**About this task:** Within the data that follows, tally every line containing "close". Provide only the tally.

**Recorded data:**
==========
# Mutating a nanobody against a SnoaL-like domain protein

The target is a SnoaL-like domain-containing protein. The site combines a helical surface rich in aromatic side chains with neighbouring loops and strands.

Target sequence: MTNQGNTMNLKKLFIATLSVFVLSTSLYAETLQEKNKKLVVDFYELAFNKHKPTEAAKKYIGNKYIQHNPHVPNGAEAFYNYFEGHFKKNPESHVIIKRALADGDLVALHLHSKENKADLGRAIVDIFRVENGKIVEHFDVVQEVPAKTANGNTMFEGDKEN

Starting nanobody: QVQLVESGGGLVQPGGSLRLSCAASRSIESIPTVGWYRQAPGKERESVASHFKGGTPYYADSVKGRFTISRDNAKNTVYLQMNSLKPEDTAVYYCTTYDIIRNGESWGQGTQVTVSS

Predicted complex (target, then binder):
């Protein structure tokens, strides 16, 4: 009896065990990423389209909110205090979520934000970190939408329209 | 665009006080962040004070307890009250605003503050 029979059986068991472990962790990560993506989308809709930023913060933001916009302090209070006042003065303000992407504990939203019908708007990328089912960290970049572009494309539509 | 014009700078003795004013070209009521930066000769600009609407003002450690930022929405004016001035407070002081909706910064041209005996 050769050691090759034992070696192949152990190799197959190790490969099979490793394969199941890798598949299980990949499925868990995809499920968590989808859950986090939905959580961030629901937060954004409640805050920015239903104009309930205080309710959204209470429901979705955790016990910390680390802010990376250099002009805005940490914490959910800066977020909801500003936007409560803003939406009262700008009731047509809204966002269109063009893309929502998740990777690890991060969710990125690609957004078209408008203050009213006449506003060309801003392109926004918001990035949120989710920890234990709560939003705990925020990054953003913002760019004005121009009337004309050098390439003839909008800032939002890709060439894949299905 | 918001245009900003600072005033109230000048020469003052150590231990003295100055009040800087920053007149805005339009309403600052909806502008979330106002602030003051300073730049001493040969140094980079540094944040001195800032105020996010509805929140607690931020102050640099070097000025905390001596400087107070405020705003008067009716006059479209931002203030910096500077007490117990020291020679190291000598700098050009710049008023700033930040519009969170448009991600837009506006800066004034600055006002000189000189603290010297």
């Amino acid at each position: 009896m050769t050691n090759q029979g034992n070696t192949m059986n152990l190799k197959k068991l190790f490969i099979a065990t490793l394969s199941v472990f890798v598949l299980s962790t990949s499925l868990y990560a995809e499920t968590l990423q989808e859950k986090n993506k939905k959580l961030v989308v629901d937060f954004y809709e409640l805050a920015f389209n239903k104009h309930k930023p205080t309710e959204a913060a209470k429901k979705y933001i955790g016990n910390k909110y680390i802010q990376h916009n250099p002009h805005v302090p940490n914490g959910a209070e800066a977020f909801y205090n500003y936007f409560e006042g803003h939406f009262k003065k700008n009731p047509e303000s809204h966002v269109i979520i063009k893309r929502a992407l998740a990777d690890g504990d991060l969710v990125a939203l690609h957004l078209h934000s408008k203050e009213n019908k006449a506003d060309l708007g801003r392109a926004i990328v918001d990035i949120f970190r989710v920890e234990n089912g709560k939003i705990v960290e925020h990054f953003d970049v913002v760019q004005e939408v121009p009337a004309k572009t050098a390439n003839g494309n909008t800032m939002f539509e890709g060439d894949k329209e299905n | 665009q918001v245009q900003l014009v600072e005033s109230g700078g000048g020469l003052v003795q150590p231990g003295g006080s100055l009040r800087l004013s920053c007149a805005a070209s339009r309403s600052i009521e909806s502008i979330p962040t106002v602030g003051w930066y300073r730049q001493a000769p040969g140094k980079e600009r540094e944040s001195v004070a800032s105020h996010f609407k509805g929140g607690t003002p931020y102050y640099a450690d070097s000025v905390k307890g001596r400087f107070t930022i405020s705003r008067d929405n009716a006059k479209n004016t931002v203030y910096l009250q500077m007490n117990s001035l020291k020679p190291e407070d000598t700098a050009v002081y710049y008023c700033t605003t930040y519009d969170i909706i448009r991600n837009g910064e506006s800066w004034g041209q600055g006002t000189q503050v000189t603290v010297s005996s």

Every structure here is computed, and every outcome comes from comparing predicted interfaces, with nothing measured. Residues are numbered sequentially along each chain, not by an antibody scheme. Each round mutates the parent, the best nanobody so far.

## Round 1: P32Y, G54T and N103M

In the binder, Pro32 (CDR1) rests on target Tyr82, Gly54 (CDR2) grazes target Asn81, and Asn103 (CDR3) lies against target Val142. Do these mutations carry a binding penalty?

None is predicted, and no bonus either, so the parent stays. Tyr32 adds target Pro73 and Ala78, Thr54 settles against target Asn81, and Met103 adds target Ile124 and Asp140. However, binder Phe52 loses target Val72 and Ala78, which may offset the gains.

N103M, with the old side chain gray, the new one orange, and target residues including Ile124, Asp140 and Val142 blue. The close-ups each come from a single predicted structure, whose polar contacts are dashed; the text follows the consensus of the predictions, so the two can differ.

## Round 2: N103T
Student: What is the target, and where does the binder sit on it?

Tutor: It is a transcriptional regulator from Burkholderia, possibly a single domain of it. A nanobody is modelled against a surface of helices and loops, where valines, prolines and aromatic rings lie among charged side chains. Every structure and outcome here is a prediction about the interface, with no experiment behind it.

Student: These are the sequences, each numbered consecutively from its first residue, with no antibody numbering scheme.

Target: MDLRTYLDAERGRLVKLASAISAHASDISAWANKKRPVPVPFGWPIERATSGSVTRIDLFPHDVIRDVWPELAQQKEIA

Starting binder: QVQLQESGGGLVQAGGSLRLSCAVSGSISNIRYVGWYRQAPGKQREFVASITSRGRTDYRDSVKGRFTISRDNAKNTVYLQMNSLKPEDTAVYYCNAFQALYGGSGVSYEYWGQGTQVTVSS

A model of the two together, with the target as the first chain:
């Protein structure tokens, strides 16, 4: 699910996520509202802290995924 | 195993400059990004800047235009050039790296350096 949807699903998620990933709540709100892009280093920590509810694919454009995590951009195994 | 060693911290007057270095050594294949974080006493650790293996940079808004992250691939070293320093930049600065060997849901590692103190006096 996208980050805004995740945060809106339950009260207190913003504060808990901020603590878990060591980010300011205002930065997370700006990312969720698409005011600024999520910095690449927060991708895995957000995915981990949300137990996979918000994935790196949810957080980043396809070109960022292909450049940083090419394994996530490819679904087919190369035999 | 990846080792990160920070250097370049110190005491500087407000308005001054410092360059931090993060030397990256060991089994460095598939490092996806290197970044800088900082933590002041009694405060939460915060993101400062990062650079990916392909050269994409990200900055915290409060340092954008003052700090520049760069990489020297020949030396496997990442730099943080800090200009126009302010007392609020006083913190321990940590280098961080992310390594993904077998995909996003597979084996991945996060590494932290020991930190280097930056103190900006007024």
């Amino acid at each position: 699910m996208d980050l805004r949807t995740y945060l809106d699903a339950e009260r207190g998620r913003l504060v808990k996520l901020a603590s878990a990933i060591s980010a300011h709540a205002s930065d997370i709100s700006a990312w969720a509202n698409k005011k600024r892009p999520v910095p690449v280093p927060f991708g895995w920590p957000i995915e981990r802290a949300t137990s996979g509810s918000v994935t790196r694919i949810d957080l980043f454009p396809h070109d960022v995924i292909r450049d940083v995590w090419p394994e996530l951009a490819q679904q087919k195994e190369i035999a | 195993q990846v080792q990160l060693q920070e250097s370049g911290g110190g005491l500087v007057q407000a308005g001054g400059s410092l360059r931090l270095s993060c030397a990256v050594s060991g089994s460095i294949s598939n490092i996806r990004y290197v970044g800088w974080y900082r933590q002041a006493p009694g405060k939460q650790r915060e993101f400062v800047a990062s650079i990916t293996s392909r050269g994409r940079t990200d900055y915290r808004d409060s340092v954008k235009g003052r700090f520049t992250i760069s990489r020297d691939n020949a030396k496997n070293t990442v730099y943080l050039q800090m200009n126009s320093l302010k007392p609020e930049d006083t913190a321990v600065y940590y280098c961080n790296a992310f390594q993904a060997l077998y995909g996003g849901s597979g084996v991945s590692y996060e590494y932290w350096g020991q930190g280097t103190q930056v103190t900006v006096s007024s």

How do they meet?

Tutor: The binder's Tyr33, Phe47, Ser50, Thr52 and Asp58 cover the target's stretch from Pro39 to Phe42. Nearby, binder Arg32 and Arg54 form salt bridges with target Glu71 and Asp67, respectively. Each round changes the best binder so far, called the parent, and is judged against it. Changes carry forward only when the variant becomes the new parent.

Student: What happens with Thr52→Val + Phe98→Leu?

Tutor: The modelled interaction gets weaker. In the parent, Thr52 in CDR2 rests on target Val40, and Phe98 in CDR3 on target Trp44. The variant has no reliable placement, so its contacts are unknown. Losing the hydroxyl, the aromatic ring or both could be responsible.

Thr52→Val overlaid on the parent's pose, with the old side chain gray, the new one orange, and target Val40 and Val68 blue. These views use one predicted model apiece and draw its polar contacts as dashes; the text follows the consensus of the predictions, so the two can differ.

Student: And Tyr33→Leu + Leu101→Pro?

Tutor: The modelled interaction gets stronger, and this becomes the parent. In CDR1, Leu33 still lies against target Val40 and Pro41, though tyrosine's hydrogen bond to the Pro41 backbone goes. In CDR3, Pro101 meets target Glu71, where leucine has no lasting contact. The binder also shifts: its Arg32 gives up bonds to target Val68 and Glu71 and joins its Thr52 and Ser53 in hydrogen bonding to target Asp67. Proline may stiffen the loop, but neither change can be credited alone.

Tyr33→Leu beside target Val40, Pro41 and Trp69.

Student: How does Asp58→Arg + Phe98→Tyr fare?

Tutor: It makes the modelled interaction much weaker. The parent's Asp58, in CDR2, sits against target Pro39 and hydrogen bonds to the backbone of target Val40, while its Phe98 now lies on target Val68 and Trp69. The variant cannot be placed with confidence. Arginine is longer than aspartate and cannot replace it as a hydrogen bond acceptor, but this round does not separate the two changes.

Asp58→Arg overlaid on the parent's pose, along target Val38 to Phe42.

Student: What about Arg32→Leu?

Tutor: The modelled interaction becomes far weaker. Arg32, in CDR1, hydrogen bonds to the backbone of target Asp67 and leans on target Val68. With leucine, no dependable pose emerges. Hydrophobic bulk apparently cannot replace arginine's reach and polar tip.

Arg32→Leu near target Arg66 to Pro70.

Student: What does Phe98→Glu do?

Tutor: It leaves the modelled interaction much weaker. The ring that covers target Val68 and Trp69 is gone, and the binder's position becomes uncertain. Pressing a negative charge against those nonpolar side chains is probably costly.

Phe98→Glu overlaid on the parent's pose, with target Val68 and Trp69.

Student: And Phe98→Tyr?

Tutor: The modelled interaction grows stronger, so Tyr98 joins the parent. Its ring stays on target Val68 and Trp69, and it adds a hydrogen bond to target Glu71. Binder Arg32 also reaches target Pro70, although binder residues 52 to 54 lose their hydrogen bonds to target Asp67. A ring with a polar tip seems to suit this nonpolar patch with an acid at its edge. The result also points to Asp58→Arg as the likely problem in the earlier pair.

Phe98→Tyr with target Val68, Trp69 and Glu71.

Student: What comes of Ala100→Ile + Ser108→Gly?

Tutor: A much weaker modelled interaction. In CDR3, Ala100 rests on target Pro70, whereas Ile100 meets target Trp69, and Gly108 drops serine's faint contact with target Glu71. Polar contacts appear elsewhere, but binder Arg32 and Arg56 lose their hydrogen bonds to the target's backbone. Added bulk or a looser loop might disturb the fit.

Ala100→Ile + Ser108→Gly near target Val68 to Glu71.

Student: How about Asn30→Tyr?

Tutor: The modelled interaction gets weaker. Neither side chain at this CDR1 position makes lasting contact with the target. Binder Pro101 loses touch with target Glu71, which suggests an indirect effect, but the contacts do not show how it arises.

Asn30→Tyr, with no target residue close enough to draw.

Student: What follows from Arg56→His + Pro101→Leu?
==========
**Solution:** 2